2024 Italian comedy film

Flaminia is a 2024 Italian comedy film written and directed by Michela Giraud at her directorial debut.

The film was theatrically released in Italy on 11 April 2024.

==Plot==
Flaminia De Angelis is a 30-year-old researcher at La Sapienza University from northern Rome. She is the daughter of Francesca and Guido Maria De Angelis, a plastic surgeon who has become wealthy over the course of his career. Flaminia spends her time with friends Vittoria, Costanza, and Diletta, enjoying fancy clothes, spas, and gyms. However, they don't fully accept her since their families have been rich for generations. Under pressure from her mother, Flaminia is preparing to marry Alberto De Rotier, the son of a well-known diplomat. This marriage would help the De Angelis family climb the social ladder. Even though Flaminia knows Alberto has cheated with her friends and has a drug problem, she remains hopeful and sets a wedding date.

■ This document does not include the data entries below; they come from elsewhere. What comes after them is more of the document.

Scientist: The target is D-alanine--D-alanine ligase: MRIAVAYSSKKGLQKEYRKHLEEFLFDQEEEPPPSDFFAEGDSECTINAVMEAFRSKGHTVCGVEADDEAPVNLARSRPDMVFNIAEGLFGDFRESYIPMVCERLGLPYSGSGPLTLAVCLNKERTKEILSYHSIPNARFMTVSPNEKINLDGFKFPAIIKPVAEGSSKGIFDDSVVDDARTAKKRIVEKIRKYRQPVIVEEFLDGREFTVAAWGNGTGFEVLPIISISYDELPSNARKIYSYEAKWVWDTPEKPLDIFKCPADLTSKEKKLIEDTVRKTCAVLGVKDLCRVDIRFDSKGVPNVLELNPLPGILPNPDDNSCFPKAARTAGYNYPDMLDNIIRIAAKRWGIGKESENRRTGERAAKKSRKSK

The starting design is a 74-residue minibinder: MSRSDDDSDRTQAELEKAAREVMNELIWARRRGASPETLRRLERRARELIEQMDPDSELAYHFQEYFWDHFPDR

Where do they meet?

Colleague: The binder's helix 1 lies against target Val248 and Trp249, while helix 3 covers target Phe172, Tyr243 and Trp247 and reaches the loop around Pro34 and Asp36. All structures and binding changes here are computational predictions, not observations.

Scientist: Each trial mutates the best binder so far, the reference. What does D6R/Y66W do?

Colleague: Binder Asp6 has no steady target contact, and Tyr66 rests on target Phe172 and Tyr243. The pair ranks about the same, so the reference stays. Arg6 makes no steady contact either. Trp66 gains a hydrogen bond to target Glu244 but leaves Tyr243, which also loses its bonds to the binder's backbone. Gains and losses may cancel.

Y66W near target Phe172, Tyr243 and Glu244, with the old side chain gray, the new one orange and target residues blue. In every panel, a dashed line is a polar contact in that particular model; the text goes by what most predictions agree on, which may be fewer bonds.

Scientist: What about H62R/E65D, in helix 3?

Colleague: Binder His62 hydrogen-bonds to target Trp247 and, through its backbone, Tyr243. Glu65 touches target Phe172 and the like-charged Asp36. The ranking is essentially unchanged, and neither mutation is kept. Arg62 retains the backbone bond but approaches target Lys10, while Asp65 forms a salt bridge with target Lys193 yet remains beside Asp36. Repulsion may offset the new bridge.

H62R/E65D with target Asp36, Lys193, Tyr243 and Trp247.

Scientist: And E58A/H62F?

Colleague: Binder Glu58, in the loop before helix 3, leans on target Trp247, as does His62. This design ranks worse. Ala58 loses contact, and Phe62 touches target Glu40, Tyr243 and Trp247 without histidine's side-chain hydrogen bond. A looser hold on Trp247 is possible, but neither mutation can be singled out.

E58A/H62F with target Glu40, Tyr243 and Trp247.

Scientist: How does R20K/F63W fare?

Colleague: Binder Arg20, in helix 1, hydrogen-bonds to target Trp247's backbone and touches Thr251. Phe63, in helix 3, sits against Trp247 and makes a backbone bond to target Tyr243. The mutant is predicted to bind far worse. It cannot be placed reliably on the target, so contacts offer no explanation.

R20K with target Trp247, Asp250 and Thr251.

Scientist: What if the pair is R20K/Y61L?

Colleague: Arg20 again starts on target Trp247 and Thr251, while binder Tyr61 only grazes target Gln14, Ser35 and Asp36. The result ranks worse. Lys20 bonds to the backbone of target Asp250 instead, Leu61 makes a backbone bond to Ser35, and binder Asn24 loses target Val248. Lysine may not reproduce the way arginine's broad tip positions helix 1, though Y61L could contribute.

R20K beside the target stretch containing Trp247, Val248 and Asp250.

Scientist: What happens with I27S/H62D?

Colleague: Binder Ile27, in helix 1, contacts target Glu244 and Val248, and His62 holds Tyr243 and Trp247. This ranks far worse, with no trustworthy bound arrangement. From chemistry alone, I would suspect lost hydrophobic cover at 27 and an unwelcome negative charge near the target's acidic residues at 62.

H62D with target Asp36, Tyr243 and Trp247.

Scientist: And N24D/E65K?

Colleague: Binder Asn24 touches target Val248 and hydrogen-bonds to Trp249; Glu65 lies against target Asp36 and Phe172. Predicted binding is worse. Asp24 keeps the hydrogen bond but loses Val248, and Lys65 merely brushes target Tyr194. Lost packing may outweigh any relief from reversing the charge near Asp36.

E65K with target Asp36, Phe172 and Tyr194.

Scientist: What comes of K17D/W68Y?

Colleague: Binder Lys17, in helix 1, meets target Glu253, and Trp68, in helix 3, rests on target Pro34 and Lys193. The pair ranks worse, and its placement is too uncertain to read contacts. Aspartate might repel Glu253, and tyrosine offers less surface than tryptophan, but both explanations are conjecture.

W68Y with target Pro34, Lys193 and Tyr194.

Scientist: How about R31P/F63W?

A few weeks before the wedding, Ludovica, Flaminia's half-sister from her father's earlier relationship, arrives unannounced. Ludovica has autism and was kicked out of a therapy center for setting her room on fire. She must now live with the De Angelis family. Flaminia fears that Ludovica will ruin her chances for a better life, so she tries to send her back to the therapy center, refusing to define herself as her sister.

As the two sisters clash due to their different personalities, Flaminia starts to see the lies she has accepted in her life. This causes her to reconnect with the bond they once shared as children.

During Flaminia's bachelorette party, Ludovica has a breakdown at the sight of fire and is admitted to the hospital. Flaminia cuts off her relationship with her friends, who had shown disdain towards Ludovica, and decides to meet her ex-boyfriend, Andrea, who works as a personal trainer at a gym. Flaminia reveals to Andrea that she has never stopped thinking about him. The two kiss, but before having sex, Flaminia leaves. On the wedding day, Flaminia discovers that her mother had Ludovica committed to the therapy center again, so she wouldn't embarrass them on such an important day. Her father brings Flaminia a recording of their favorite song that Ludovica had recorded for her from the therapy center. However, while listening, Flaminia hears one of the nurses verbally abusing Ludovica and realizes that she had been encouraged by him to set the room on fire. Flaminia and her father rush to the therapy center and, after confronting the nurse, are reunited with Ludovica. Flaminia proudly declares that she is Ludovica's sister.